Accused of fraud, FTX founder Sam Bankman Freed has refused bail

NASSAU, Bahamas/NEW YORK, Dec. 13 (Reuters) – U.S. prosecutors on Tuesday charged Sam Bankman-Fried, the founder of cryptocurrency exchange FTX, with fraud and violating campaign finance laws, and a Bahamas judge denied him bail, sending him out. to a local correctional facility instead.

The former FTX CEO, who was arrested in the Bahamas on Monday, lowered his head and hugged his parents after a coroner denied bail citing a “significant” flight risk.
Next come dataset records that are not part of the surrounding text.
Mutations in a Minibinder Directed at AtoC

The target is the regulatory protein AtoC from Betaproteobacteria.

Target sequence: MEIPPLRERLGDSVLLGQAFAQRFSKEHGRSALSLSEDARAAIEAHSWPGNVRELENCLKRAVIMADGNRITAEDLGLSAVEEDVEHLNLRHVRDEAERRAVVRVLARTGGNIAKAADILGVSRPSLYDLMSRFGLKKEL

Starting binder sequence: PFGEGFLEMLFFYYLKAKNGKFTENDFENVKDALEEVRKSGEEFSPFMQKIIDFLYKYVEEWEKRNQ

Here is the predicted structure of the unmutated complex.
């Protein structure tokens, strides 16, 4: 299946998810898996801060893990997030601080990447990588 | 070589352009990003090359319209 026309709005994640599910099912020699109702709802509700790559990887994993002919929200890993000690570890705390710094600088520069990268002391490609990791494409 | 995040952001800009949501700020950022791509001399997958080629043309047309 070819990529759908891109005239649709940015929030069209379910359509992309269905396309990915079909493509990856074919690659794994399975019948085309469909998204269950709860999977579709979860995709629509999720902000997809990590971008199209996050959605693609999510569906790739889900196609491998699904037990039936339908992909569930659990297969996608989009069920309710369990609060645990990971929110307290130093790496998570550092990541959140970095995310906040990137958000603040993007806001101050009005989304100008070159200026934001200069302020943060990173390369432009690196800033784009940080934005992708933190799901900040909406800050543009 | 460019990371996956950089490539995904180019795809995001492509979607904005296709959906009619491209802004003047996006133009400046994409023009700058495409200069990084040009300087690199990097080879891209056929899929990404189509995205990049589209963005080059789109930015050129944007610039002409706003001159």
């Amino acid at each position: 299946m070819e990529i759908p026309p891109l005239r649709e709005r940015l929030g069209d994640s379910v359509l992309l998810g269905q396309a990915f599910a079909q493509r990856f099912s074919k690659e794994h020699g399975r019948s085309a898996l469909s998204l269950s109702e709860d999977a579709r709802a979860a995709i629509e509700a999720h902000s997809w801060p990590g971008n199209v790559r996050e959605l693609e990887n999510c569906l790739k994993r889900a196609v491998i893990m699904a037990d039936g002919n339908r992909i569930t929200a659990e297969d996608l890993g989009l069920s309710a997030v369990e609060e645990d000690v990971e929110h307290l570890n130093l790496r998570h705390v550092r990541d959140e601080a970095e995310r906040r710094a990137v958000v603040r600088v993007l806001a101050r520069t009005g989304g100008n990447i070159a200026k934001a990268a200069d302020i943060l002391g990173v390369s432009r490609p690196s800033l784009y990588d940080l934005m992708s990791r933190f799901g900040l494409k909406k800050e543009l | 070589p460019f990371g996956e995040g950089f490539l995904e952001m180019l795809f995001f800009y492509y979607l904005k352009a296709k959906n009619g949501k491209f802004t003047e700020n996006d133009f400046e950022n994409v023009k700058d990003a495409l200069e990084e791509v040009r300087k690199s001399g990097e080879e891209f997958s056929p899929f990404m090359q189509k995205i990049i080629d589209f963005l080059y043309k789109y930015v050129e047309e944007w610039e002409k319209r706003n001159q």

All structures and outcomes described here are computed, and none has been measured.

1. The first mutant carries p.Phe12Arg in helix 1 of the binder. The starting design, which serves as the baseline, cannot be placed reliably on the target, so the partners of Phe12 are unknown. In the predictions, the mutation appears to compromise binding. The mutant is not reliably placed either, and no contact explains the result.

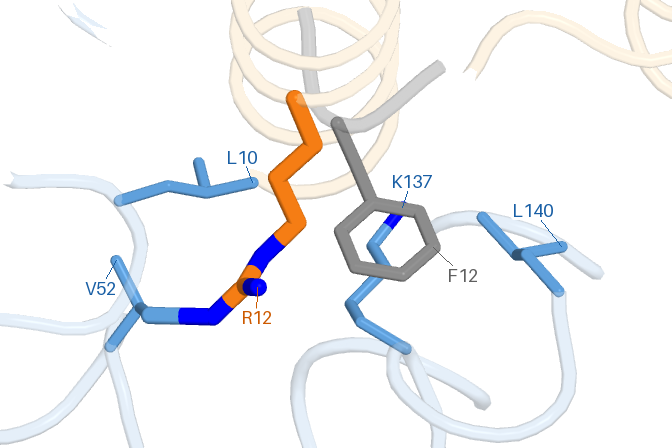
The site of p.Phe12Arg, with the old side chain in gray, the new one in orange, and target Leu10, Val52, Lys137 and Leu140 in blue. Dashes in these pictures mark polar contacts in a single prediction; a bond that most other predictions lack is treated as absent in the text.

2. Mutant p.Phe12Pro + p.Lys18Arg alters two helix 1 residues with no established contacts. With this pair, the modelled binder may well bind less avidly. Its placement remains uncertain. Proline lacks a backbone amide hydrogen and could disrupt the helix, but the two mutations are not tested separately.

He has been ordered to be held in a correctional facility in the island nation until February 8, when he will initially be held in the medical ward, according to a local official.

Today’s events capped a stunning fall from grace in recent weeks for the 30-year-old, who amassed a fortune worth more than $20 billion as he rode a cryptocurrency boom to build FTX on one of the world’s largest exchanges before it suddenly collapsed this year.
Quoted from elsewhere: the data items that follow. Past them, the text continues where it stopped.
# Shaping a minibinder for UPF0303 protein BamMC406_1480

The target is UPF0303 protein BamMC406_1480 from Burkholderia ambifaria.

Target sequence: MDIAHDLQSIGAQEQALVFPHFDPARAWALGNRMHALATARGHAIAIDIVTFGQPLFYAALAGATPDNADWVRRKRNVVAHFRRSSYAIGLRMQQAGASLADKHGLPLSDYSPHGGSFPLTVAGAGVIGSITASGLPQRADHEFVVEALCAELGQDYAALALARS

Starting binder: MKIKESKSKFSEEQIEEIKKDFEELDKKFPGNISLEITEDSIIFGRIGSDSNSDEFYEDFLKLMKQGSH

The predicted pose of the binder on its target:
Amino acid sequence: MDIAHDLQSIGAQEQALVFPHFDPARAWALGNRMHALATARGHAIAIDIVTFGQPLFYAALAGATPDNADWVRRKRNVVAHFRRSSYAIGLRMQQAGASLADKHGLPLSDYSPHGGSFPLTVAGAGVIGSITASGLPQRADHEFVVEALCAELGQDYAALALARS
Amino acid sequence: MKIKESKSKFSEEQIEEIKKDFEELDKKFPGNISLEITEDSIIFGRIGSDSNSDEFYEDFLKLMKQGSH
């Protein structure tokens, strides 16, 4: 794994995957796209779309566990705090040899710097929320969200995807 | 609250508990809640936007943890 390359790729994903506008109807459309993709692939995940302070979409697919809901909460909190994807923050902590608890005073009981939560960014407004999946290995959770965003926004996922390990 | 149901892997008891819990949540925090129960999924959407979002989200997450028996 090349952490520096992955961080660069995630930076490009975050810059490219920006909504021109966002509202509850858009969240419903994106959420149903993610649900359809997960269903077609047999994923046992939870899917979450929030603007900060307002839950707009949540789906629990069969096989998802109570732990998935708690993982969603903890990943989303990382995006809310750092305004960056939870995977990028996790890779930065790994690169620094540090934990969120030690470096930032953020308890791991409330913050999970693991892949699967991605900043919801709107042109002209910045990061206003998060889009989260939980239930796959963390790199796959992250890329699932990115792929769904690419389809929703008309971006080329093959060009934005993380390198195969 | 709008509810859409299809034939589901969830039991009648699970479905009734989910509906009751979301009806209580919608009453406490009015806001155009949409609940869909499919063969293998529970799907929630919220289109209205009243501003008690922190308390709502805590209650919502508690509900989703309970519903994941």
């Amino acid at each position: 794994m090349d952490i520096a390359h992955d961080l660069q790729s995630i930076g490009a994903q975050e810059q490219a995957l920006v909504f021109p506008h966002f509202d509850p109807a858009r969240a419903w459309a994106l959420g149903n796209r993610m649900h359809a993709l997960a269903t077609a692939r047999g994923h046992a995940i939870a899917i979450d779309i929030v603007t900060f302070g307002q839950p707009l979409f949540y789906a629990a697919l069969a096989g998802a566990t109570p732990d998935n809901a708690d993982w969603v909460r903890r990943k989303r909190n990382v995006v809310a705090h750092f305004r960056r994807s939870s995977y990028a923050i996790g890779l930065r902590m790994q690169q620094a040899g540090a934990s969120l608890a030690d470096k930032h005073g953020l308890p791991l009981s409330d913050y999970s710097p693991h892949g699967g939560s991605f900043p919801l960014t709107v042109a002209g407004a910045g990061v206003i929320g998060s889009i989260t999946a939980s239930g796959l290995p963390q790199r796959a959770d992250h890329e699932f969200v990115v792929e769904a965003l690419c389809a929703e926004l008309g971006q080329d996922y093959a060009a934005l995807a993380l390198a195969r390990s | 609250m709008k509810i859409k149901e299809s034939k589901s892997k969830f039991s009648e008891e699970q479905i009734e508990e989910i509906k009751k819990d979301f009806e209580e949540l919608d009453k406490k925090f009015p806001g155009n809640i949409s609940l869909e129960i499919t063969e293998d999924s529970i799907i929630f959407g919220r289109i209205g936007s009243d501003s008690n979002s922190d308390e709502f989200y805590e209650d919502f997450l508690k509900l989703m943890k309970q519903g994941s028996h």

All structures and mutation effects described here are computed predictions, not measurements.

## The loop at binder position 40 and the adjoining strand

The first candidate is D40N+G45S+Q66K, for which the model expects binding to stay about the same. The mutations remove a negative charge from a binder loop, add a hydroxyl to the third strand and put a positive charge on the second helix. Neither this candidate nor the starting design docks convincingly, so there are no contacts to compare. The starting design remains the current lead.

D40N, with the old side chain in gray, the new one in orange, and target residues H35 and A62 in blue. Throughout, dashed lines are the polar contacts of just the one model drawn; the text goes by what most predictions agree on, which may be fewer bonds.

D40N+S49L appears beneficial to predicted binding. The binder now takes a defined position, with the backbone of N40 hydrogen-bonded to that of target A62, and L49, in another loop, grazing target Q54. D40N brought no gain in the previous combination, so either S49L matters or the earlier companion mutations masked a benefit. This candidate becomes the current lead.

Bankman-Fried previously apologized to clients and acknowledged oversight failures at FTX, but said he did not personally believe he had any criminal liability.

Earlier on Tuesday, US Attorney Damien Williams said in New York that Bankman-Fried made illegal campaign contributions to Democrats and Republicans with “stolen customer money,” saying it was part of “the largest financial fraud in American history.”

“While this is our first public announcement, it won’t be our last,” he said, adding that Bankman Fried has “made tens of millions of dollars in campaign contributions.”

Prosecutors said Bankman-Fried faces a maximum sentence of 115 years in prison if convicted on all eight counts, though any sentencing will depend on a range of factors.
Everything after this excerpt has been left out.